Perhaps the relationship between board games and game design is somewhat analogous to how some actors and/or writers do not watch many movies or television shows, since they’re so busy making them. Or like the difference between being a creator and a critic – or a consumer, for that matter: when your hobby becomes “work” (so to speak), your relationship to it is necessarily different.

I believe that design is a natural manifestation of playing games, and that gamers often start having their own design ideas once they are steeped enough in the hobby. I know there are enthusiasts who choose either to not pursue their own designs or to actively not pursue ideas that they have had, but I do also know that there are some gamers who are more than happy playing the games and whose brains seem not to function that way; I do not understand how that could be – how does your brain not try to synthesize what you know and create something new? – but I know that they exist.

On the other side, I also have difficulty understanding how someone could design games without playing them regularly and exploring all of the games that are out there.  I suppose the analogy would be me trying to write a movie script without having any training or experience, but even that analogy is not that accurate, since I would consider myself to have a better-than-average grasp of the medium. Perhaps it is more like me trying to coach a hockey team based on watching games; even though I do have almost a quarter-century (!) of hockey fandom to my name, I don’t think I would be able to coach in any way, shape, or form based on those experiences.

Then again, it may perhaps be a false dichotomy that is being established here, and I’m also not convinced that the two sides – game enthusiasm and game design – are as mutually exclusive as I might otherwise observe them to be in practice. Maybe there are a high number of game designers who have managed to strike the balance between their enthusiasm for the hobby and their drive to design.  Or maybe there are not a lot of game designers who are also game enthusiasts (as strange as that sounds), so it’s not an issue for them.

I will admit, however, that I have found in my experience that my design “suffers” from my enthusiasm for board gaming – or at least that I have difficulty pursuing both sides of the hobby to the extent that I would wish. I attend a games night weekly and I play several other times in a month for an average of nine or ten total plays each week, whereas I spend only a few hours on design and relatively few of those thirty-plus plays in a month on play tests (of either my own or others’ designs).
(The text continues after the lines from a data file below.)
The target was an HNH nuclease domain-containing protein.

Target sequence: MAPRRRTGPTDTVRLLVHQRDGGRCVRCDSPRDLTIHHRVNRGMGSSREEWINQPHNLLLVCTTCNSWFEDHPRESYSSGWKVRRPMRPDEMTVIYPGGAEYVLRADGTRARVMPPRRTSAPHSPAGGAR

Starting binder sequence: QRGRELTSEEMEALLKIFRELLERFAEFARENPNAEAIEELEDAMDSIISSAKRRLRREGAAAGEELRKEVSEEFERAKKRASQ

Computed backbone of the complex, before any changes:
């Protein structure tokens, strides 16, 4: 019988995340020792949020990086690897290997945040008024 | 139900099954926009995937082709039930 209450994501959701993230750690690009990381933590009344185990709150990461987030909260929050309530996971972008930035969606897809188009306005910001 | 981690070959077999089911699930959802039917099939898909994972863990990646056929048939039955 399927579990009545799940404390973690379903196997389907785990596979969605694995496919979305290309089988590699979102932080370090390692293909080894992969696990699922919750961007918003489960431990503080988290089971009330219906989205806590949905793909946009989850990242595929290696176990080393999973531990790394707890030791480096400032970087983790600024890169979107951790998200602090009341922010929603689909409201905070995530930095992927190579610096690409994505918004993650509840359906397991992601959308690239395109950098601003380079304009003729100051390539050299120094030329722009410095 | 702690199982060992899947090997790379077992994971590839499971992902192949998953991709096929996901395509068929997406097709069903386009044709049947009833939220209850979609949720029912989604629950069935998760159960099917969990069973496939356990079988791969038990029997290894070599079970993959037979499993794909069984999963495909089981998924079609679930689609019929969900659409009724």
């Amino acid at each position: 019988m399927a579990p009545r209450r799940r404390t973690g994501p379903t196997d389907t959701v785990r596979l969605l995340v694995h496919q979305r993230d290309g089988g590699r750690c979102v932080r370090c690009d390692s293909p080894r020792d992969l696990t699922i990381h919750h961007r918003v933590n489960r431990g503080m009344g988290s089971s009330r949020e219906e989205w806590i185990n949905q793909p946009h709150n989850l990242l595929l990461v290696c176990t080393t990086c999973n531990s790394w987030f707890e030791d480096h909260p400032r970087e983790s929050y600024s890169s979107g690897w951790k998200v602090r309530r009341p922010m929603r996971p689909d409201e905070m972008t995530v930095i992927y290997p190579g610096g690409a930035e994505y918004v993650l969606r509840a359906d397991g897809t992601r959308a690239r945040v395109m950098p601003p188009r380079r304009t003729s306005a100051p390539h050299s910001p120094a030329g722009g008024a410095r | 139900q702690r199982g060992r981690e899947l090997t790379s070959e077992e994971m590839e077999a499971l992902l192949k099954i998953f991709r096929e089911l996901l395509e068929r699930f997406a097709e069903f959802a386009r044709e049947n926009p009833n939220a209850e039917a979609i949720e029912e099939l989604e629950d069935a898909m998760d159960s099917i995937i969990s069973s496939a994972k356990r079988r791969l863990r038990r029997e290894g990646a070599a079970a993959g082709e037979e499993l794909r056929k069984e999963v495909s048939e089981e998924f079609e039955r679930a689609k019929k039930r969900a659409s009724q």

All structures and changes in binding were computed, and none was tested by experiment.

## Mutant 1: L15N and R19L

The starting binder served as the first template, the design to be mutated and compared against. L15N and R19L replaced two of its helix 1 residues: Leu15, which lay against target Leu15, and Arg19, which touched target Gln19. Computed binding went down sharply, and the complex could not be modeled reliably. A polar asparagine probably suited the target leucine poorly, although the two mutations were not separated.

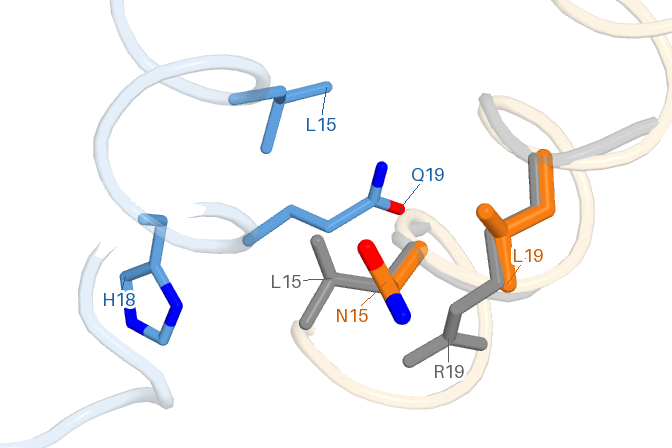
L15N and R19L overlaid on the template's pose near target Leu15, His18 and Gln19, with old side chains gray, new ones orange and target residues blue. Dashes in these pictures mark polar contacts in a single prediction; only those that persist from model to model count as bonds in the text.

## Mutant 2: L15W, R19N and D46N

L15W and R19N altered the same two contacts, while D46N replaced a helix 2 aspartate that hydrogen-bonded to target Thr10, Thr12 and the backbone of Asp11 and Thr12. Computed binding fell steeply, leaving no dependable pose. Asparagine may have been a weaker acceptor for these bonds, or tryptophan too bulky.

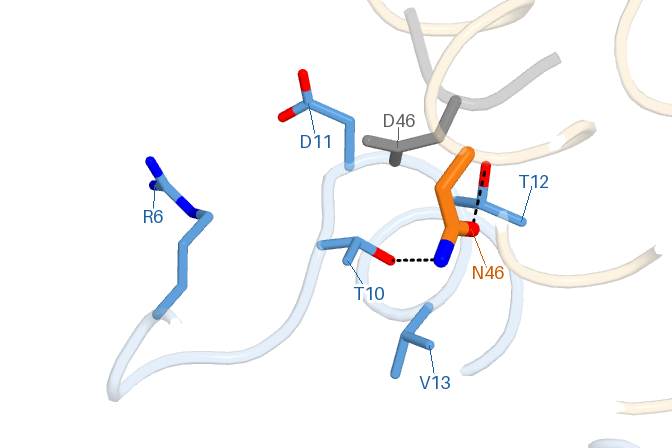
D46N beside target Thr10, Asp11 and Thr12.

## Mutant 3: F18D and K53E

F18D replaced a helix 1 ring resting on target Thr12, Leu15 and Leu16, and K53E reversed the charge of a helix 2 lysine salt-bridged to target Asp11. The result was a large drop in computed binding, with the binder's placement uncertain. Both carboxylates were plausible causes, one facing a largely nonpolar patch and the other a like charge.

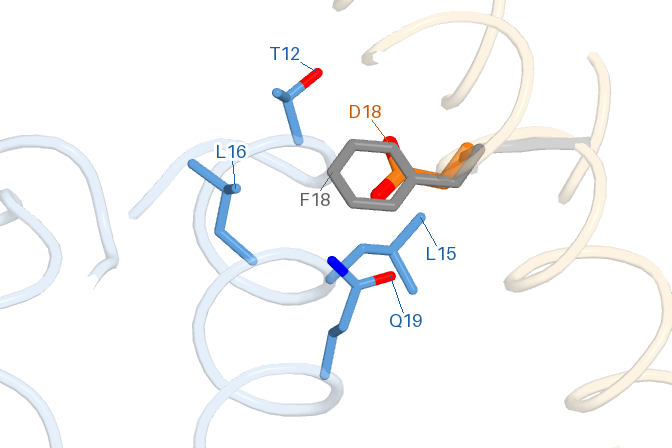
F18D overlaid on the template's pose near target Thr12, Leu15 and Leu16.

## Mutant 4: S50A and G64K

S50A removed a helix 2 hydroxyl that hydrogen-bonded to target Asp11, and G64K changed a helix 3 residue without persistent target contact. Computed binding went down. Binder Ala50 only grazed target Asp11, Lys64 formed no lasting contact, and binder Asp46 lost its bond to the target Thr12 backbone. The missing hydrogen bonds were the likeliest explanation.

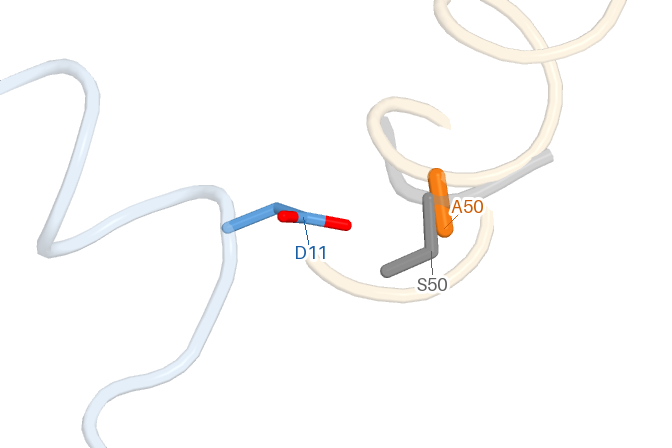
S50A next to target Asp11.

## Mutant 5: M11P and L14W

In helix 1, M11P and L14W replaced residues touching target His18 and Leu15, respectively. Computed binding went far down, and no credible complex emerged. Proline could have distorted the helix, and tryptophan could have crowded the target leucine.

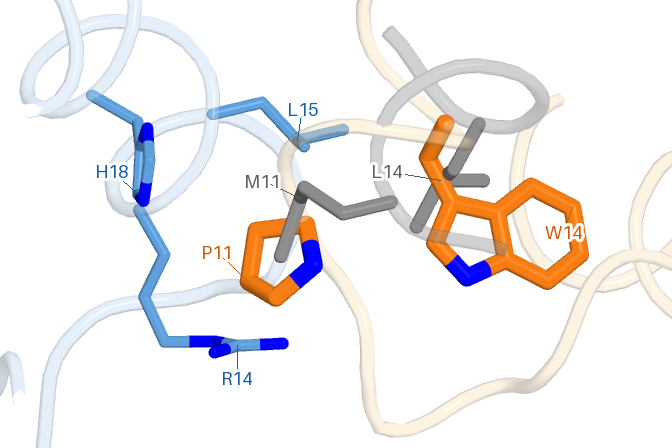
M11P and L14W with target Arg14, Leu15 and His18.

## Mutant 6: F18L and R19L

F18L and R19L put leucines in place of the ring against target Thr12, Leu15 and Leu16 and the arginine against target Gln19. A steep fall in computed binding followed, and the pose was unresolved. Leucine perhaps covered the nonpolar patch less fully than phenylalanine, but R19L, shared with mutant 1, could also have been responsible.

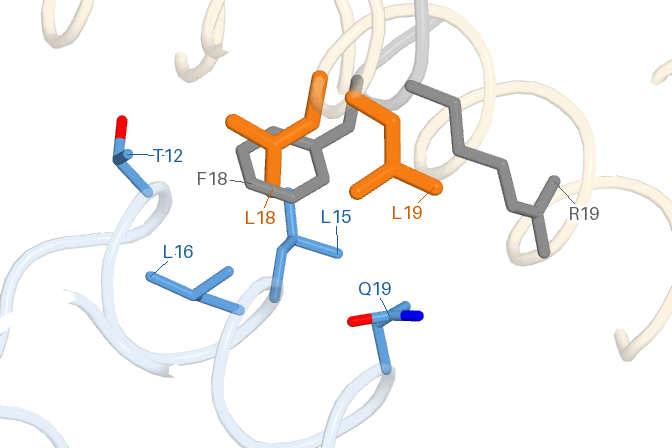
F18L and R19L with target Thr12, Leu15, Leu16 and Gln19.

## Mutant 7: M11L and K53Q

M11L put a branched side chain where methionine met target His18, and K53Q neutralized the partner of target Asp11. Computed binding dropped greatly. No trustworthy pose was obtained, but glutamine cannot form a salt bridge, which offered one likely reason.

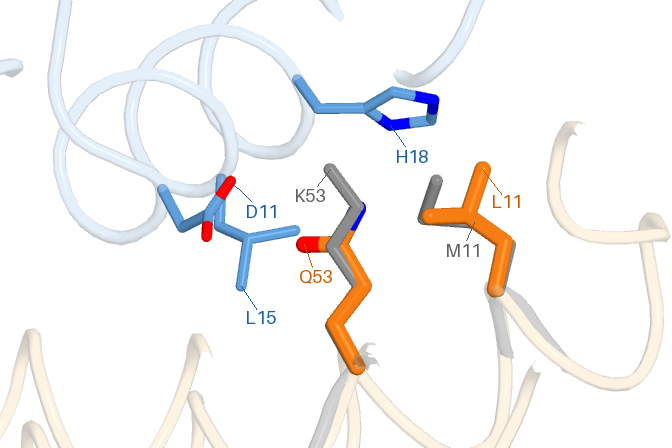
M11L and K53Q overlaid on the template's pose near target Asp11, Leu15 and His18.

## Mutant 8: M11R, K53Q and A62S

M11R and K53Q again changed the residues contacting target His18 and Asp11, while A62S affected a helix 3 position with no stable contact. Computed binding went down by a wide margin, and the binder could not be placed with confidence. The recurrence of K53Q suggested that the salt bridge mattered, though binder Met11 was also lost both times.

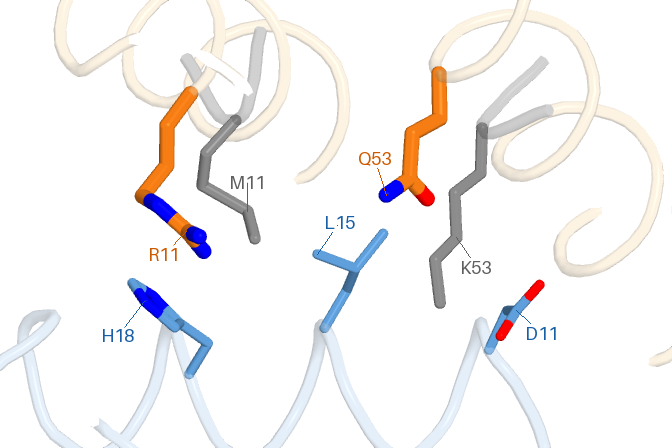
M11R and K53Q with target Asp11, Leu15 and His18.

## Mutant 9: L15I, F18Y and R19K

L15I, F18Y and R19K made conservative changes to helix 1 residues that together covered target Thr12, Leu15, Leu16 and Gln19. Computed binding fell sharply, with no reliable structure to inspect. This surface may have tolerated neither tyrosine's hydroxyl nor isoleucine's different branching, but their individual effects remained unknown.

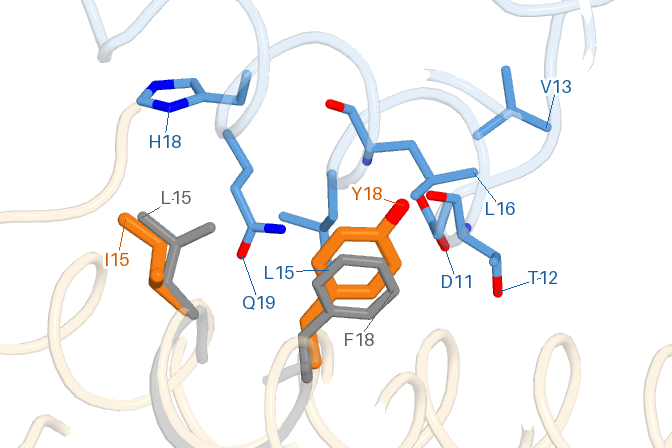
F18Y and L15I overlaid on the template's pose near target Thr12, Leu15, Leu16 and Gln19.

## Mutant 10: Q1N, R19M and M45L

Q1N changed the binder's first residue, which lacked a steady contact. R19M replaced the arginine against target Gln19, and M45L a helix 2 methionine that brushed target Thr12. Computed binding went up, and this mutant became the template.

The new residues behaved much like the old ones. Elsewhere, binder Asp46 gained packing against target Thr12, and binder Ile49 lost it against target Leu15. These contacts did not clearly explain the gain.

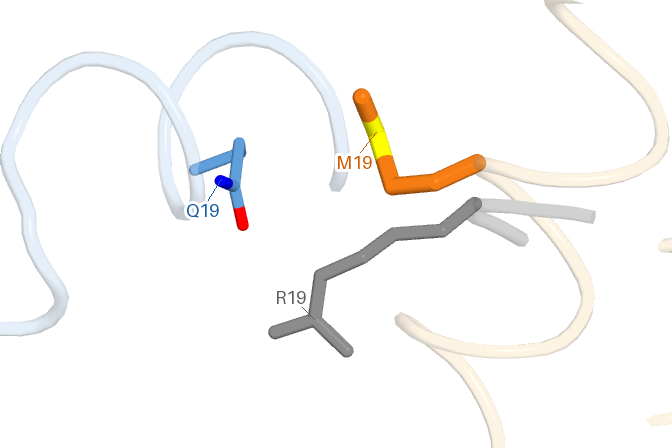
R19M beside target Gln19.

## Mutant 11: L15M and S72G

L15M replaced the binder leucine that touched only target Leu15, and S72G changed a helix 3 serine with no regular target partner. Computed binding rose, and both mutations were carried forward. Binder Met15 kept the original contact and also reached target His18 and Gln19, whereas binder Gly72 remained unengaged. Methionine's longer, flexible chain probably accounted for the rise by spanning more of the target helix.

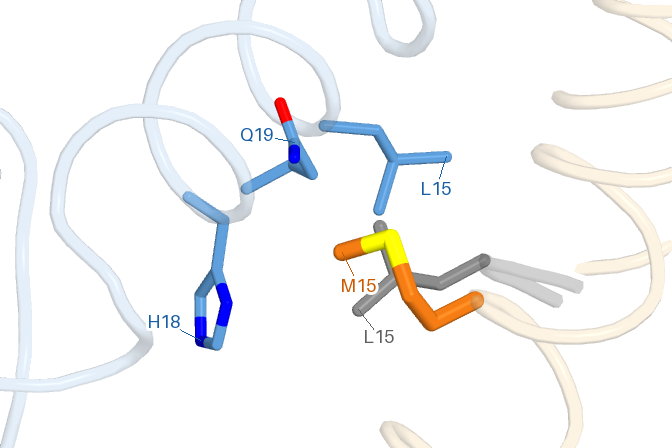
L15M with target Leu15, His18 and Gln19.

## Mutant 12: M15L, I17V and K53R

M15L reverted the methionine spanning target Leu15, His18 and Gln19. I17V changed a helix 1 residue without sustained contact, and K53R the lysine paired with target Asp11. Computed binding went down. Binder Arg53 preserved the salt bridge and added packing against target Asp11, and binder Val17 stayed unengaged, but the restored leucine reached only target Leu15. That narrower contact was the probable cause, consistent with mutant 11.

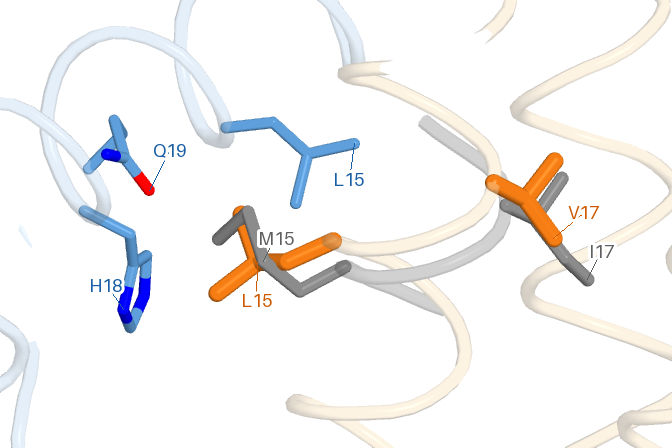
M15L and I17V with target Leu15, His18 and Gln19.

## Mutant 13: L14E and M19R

Furthermore, I have the sense sometimes that when I am play testing that it is taking away from my gaming time (and vice versa).

There are a few designers out there like me who remain avid gamers, but from my (admittedly fairly narrow) experience, it does seem like a seemingly high number of designers not only do not play many new games, but that they do not play many games, period.  Since most gamers and designers, like me, are not pursuing either of these practices professionally (as there are very few people in the world who do), we all have the finite limitations of time and energy with which to deal, and so maybe it’s not a false dichotomy after all.

Maybe, then, it’s not really possible to be both an actively avid gamer and a consistent game designer. Maybe one needs to give way to the other for the “balance” to work, and maybe the fact that most designers seem to eschew broader gaming is an indication that it really is not that possible to do both avid gaming and design.

I am not sure what is going to happen with me. I would love to be doing more design work, but I’m not at a point at which I am willing to sacrifice my own enthusiasm for games to do it. So then, in light of this conversation, I wonder if I am doomed to either having to give up playing as many games as I do or I am destined to spend less time on game design than I would like.

So here’s the question for game designers: do you also avidly play games, and if so, (how) do you balance your gaming habits with your design habits? Has that balance involved giving up gaming, or do you think that it’s possible to be an avid gamer and a game designer?